Candidate Market Fit
A framework developed by Phyl Terry that applies the product-market fit concept to job search. Just as a product must identify the specific market where it resonates distinctly, a job seeker must identify the specific intersection of role, company stage, industry, and culture where their profile is genuinely differentiated. Most job seekers fail not from lack of skill but from lack of specificity.
The core argument
The default job search strategy is a net: apply broadly to anything that seems like a plausible match, hope something catches. The candidate market fit framework treats this as the equivalent of a product trying to appeal to everyone — diluted positioning, weak resonance, low conversion.
The alternative is a spear: identify a narrow target where the candidate is not merely qualified but distinctly suited.

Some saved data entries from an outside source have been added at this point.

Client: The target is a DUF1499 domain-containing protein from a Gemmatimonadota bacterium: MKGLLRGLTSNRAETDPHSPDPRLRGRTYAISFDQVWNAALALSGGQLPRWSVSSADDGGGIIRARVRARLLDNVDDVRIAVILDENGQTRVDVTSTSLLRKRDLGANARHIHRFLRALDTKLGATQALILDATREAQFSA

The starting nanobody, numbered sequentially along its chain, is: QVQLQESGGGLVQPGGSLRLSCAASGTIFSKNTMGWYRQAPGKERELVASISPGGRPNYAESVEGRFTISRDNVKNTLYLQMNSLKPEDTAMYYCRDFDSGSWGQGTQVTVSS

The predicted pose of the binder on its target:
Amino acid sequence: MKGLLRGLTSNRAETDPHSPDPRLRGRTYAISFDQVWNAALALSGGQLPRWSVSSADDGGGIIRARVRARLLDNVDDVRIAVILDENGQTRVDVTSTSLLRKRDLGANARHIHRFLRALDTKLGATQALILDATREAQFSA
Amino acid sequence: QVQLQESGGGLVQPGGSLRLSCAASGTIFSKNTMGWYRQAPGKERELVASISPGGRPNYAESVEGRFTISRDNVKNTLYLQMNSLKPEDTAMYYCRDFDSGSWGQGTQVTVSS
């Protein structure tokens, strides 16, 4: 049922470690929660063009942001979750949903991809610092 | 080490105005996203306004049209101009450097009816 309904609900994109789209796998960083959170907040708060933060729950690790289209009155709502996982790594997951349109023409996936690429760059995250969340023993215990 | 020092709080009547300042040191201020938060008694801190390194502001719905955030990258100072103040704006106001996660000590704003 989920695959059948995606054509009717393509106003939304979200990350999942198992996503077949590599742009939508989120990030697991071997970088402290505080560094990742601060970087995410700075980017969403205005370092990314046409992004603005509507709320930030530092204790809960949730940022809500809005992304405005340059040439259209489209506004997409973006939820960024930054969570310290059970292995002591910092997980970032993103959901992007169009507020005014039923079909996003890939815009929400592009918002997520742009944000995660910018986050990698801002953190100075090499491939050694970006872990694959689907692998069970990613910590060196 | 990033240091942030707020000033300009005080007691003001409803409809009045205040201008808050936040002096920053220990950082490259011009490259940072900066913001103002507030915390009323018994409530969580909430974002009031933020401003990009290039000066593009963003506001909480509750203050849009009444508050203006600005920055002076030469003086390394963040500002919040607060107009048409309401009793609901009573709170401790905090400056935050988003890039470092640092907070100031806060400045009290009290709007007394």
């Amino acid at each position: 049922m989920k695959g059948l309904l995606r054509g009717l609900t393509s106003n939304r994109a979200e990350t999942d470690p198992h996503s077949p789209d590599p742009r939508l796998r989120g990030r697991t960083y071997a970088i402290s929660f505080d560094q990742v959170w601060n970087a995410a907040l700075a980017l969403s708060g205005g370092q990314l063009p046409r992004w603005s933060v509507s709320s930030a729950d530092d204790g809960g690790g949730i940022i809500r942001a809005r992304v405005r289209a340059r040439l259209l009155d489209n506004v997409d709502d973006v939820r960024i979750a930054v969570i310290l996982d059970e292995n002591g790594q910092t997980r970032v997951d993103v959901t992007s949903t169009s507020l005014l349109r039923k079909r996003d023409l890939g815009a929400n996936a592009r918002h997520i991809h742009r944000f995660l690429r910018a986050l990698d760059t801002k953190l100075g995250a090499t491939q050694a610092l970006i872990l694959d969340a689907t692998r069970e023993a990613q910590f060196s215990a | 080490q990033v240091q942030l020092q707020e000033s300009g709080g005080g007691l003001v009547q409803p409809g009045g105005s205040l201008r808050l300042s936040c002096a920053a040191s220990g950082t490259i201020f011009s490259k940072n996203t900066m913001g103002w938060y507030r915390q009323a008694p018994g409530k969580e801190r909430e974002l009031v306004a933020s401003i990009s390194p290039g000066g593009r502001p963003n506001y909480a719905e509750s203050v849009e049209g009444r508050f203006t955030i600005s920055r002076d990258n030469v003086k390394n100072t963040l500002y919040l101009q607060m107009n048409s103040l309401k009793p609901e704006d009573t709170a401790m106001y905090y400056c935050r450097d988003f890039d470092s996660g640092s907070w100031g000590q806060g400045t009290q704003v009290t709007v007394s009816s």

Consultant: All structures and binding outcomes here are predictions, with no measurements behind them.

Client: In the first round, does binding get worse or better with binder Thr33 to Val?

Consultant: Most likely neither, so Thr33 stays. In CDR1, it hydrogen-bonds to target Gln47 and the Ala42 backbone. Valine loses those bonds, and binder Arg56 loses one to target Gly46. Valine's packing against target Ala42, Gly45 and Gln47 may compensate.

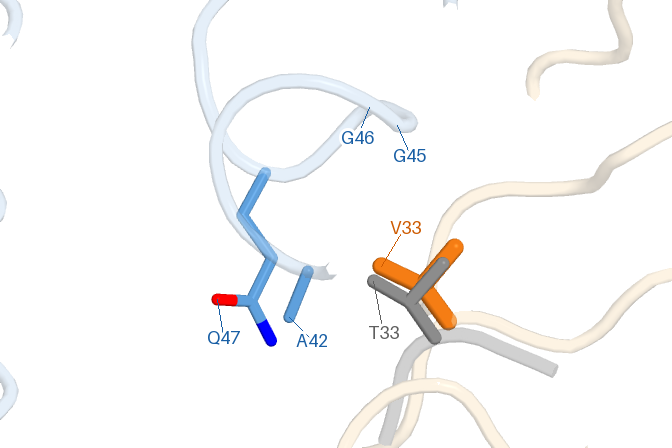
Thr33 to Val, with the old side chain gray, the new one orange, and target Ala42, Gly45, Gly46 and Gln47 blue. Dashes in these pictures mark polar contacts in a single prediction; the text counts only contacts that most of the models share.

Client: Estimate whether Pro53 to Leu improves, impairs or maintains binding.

The fit intersection is typically defined by three to four attributes:
- Seniority level
- Company stage (seed, growth, enterprise)
- Industry domain or vertical
- Cultural working style (high autonomy, mission-driven, data-intensive, etc.)
Once the intersection is defined, the candidate can develop a pointed pitch to that narrow segment rather than a diluted pitch to everyone.
Toolkit
Terry provides three tools for finding and acting on candidate market fit:
The Mnookin two-pager. Before beginning a search, write two documents — what you want (must-haves and preferences) and what you do not want (conditions where you have previously failed to thrive). Named after Harvard Law negotiation scholar Robert Mnookin. The second list is often more clarifying than the first; it is private and for self-alignment only.
The listening tour and the golden question. Conduct ten to fifteen conversations with people across your network — not to ask for referrals or openings, but to ask the golden question: ‘If you were in my shoes, what would you do?’ This question produces advice that is more honest and more useful than direct job-search requests. It also maps what the market actually values in a candidate.
The job mission with OKRs. Once in final stages, write a job mission statement and three to five OKRs for the role as understood. Share the document with the hiring manager before negotiating salary. This reframes the candidate as a business partner rather than a supplicant, typically producing stronger offers and clearer alignment on expectations.
Relationship to product-market fit
The framework is a direct analogy. The candidate is the product; the set of employers who would benefit from hiring them is the market. Most PMF frameworks — Sean Ellis survey, segment-by-resonance, roadmap-from-feedback — have rough analogues in the job search context. Terry makes the analogy explicit without being mechanical about it.
Source
See Phyl Terry on Candidate Market Fit, the Job Search Council, and Never Search Alone.